More onerous and restrictive is Hopkinton High School's Web site, which recently allowed Phillips's parents to see that he'd scored a poor grade on a test -- landing him in hot water before he even reached home. To circumvent such incidents, "some kids have neglected to tell their parents that the site exists," Phillips said.

For the most part, it's a fallacy -- or maybe a fantasy -- to think the average parent can outsmart teens when it comes to technology.

One classmate who "never does any work" once showed off a report card showing all A's and B's to an astonished Phillips, who said he asked how he'd finagled such a fine performance with no apparent effort.

"A little Photoshop helped," his software-savvy classmate informed him.

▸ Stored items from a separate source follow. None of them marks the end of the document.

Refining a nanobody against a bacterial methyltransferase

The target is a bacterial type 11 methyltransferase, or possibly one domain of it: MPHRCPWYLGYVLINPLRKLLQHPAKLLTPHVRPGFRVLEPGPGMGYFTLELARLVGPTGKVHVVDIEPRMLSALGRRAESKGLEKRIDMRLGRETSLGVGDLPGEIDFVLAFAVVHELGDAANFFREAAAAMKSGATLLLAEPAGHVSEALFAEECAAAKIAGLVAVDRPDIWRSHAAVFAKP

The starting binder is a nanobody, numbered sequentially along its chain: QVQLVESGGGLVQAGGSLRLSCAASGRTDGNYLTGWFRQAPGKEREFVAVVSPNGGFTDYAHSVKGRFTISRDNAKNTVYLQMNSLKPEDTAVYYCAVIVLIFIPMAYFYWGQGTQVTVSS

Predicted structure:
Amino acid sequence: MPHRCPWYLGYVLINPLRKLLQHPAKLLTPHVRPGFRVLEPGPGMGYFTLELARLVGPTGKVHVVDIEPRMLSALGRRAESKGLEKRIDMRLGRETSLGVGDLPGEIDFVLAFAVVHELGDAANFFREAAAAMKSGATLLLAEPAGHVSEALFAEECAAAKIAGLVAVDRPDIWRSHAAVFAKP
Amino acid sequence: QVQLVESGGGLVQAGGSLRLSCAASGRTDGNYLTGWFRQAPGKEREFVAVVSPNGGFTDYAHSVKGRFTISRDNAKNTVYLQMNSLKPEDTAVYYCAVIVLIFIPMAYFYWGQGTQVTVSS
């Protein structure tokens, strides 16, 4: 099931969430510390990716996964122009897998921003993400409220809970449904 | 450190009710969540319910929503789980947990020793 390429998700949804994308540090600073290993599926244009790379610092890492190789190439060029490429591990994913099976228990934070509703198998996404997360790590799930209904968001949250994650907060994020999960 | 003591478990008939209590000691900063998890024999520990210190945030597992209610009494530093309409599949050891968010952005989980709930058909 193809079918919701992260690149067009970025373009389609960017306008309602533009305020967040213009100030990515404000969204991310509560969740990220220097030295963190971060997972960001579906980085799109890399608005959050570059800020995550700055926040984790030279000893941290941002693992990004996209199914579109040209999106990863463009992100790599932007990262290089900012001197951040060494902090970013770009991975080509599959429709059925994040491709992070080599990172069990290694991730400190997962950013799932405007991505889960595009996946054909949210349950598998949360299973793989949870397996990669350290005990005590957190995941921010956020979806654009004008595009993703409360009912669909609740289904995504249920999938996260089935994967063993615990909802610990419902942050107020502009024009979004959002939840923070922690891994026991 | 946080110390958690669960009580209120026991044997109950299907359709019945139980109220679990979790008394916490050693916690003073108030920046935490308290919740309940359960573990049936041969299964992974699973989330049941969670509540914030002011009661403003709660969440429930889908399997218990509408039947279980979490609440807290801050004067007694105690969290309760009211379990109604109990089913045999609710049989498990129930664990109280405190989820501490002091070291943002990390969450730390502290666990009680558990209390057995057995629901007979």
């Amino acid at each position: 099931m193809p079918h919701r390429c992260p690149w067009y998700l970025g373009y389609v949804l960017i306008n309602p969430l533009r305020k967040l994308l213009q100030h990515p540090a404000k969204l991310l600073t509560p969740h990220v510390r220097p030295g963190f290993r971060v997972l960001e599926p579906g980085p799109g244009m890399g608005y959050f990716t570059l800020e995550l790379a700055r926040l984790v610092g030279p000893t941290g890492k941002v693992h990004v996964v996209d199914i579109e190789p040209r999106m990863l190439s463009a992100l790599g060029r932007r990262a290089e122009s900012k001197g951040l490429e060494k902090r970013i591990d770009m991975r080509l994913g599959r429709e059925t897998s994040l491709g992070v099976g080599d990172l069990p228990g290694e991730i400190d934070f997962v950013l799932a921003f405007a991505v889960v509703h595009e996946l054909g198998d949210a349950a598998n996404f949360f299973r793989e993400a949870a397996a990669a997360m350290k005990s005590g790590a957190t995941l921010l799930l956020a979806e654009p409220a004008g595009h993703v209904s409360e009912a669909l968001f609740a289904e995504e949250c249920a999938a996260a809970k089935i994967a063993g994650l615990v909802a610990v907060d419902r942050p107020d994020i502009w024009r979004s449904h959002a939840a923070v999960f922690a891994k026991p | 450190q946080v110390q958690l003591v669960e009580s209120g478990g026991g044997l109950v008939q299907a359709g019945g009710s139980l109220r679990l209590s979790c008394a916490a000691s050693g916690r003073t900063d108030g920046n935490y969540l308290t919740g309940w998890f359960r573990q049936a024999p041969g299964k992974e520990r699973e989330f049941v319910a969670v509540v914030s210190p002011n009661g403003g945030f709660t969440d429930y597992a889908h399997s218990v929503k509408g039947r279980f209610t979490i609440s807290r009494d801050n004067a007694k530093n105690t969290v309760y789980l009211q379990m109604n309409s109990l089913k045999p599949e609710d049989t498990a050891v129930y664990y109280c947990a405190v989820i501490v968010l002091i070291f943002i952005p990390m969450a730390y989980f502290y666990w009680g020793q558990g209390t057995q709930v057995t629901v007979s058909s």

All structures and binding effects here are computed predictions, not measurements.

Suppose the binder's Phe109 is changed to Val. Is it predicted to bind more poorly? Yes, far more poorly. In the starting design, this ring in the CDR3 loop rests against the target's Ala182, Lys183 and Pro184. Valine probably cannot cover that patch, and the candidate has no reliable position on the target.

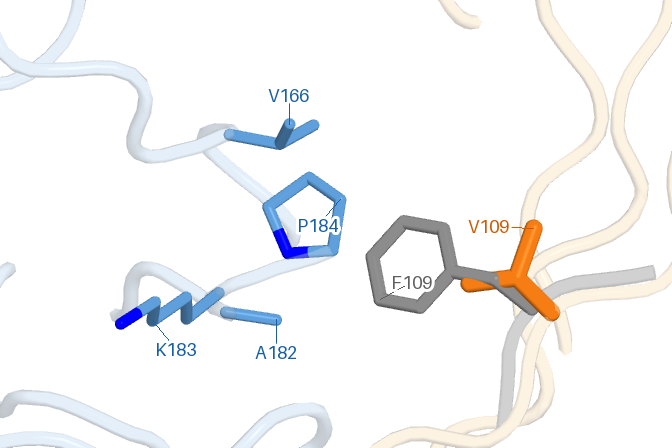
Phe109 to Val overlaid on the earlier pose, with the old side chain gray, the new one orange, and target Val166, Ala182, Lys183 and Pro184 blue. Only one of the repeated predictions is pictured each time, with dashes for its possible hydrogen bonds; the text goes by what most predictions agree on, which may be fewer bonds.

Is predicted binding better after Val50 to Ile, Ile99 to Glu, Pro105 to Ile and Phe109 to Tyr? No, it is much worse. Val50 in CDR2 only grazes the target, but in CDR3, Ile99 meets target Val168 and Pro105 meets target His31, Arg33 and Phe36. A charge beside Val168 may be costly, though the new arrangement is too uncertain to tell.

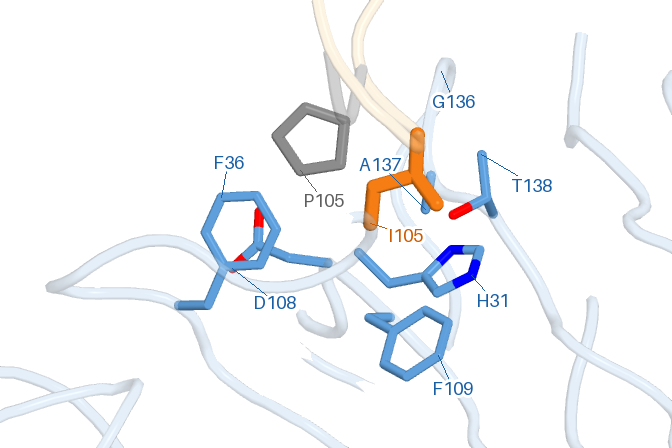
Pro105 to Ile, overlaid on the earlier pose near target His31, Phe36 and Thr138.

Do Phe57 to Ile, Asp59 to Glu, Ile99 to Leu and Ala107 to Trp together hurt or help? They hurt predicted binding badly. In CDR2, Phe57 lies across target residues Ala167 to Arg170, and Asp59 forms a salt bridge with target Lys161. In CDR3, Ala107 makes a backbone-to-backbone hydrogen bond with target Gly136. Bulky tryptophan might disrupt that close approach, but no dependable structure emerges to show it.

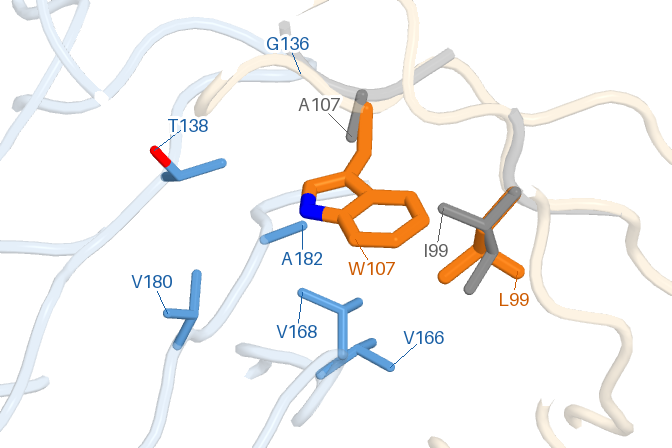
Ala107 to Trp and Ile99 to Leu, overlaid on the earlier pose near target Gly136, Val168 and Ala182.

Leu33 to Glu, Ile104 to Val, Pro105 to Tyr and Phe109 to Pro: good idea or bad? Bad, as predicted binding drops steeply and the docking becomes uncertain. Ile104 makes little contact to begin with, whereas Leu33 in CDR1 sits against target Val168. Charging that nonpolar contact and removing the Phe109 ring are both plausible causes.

Often parents find it's the child who uses the tools to seek out Mom or Dad.

"They are the ones that call me more often than I call them," said Victoria Strohmeyer, an attorney who lives in McLean. Nevertheless, she plans to send text messages to her 17-year-old daughter, Sarah, if she decides to attend the prom. "I'm always there; I'm watching over you," she plans to tell her, so she won't be tempted to join in with classmates who might be drinking and driving.

Child psychologists say monitoring children is ethically and socially acceptable to kids if it is fully disclosed.

"You need to tell your child," said Marc Skelton, a clinical psychologist in Laguna Niguel, Calif. "Ultimately, parents have a say in the end, but there's a process to it. The reason kids object to [secretive spying] is they're not part of the process."

Boyd, the Berkeley doctoral candidate, said that for decades, teenagers have looked for places to hang out with their peer groups, whether at a community center, a mall or a social networking Web site. If a parent walks up to a child's group of friends at a mall, they might stop chatting or suddenly change the subject. But in a virtual space, a parent can enter anonymously, and the child has no warning that anyone is listening in on his conversations with friends.

Although some parents may chose to lurk in the background, others try instead to keep up with their children's activities by joining their kids' social circles, by establishing their own blogs or Web pages on sites such as MySpace and linking with their kids' blogs.

"I've seen messages where kids will leave comments like, 'Yo, Mrs. Whatever,' " on their friends' parents' blogs, Boyd said. "Those are parents that teens really do respect."